Dicermati lebih detail, terserap pula gagasan modern yang mempertimbangkan aspek hygienitas dan privasi. Di dalam badpaals disediakan dua WC dan tiga pancuran, antara kamar mandi dan WC untuk kaum lelaki dan wanita telah dipilah. Dengan hadirnya fasilitas umum perkotaan itu kontan membikin masyarakat kampung lor bungah, lantaran di tanah jajahan, WC adalah barang mahal dan terlalu istimewa bagi golongan inlander untuk ukuran kala itu. Pasalnya, terdapat diskriminasi dalam pemakaian jamban. Yang boleh memakainya antara lain, pimpinan, staf (toewan kulit putih), orang Asia, serta juru tulis. Maka, pembangunan jamban umum di Ngebrusan merupakan bukti betapa gemuknya rasa kepedulian Gusti Mangkunegara terhadap rakyat untuk “memasyarakatkan kesehatan” dan “menyehatkan masyarakat” dengan mengajari mereka cara hidup sehat. Selain itu, bangunan bernilai historis ini juga dapat dimaknai sebagai tonggak (penanda) revolusi (perubahan) masyarakat Mangkunegaran sadar lingkungan bersih.

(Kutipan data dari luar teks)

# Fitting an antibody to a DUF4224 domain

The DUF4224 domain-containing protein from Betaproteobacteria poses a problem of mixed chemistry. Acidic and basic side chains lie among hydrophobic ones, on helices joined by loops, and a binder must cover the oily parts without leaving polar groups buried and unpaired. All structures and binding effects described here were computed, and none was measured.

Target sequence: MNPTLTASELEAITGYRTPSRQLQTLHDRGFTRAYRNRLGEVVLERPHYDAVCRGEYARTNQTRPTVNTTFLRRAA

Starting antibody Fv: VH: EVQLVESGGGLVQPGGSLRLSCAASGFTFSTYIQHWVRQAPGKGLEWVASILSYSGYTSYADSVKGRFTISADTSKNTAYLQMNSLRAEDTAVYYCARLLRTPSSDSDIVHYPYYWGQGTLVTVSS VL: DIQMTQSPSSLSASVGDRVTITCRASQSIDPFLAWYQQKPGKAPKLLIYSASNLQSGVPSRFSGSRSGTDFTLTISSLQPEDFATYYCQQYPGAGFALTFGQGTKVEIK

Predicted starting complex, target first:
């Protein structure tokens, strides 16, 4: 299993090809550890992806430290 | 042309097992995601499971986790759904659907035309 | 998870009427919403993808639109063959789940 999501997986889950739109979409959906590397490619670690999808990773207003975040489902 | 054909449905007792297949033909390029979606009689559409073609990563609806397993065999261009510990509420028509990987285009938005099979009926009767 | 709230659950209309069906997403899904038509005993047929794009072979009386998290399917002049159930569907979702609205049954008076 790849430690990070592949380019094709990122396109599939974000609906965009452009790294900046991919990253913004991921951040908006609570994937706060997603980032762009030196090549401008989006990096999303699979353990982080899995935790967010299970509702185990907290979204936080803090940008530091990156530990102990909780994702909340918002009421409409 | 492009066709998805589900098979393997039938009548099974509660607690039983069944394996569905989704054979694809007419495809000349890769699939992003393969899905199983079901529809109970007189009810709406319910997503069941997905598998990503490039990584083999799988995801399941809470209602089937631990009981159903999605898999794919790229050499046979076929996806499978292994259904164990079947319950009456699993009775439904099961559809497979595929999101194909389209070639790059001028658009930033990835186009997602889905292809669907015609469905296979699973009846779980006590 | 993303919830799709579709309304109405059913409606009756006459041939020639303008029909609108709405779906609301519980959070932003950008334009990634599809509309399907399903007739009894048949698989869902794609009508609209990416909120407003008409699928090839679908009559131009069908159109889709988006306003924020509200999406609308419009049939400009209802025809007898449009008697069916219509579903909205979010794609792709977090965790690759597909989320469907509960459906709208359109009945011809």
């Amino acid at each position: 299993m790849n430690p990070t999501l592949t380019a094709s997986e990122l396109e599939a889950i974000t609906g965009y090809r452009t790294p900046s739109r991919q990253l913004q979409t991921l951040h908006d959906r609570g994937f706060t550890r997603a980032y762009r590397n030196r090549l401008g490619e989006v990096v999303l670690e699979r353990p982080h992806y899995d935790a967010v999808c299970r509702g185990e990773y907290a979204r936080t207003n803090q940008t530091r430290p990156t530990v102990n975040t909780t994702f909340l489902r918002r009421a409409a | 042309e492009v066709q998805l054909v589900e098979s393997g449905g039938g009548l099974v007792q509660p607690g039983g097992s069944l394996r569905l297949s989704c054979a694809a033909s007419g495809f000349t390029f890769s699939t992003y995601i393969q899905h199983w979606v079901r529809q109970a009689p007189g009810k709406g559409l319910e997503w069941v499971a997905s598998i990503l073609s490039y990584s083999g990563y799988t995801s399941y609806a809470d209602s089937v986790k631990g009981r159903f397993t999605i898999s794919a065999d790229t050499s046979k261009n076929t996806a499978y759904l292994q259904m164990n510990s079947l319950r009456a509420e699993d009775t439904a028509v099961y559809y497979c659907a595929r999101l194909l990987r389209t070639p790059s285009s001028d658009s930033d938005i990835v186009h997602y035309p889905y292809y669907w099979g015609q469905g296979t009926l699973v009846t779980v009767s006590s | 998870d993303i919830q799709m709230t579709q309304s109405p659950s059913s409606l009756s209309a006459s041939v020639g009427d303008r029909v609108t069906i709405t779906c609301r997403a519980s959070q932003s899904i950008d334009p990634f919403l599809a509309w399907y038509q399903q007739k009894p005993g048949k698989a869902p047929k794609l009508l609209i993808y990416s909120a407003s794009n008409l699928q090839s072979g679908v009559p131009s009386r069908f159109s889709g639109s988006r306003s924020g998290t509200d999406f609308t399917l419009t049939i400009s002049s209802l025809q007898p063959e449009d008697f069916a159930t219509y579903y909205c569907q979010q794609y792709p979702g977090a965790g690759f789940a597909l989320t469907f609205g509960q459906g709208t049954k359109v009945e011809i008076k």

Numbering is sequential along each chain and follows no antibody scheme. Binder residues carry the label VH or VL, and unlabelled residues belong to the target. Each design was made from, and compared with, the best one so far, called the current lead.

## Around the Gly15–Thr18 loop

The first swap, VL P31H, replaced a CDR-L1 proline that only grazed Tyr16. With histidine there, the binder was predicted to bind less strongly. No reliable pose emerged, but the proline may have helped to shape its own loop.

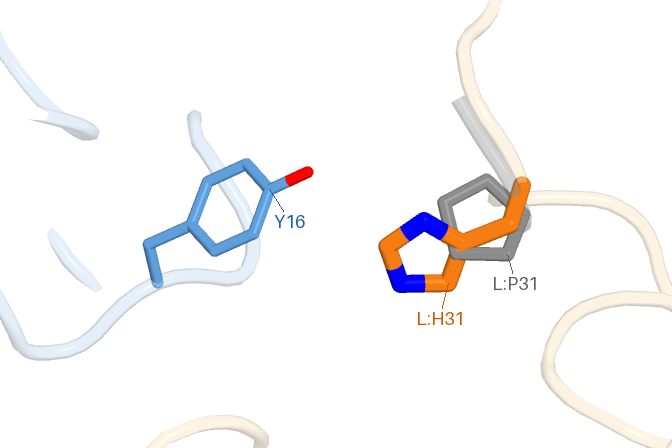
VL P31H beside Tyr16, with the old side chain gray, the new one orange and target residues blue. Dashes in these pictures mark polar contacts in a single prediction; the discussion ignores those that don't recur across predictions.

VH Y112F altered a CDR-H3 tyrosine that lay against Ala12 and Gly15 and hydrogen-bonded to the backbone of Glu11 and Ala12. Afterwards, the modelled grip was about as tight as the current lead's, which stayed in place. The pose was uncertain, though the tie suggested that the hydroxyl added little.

Dari hasil penggalian dengan metode sejarah lisan diketahui bahwa tahun 1960-an, manfaat jamban berangsur menyusut. Masyarakat mulai tak lagi ngangsu air dan buang air besar di jamban seiring terpasangnya sumur yang dilengkapi WC di rumah mereka. Karena jarang digunakan, bangunan jamban akhirnya mangkrak. Berubah fungsi menjadi monumen, suatu benda yang berfaedah untuk melawan lupa.
Seiring bergulirnya waktu, sekarang bangunan historis tersebut sudah direvitalisasi oleh pemerintah kota. seringkali digunakan oleh warga atau komunitas untuk blusukan sejarah.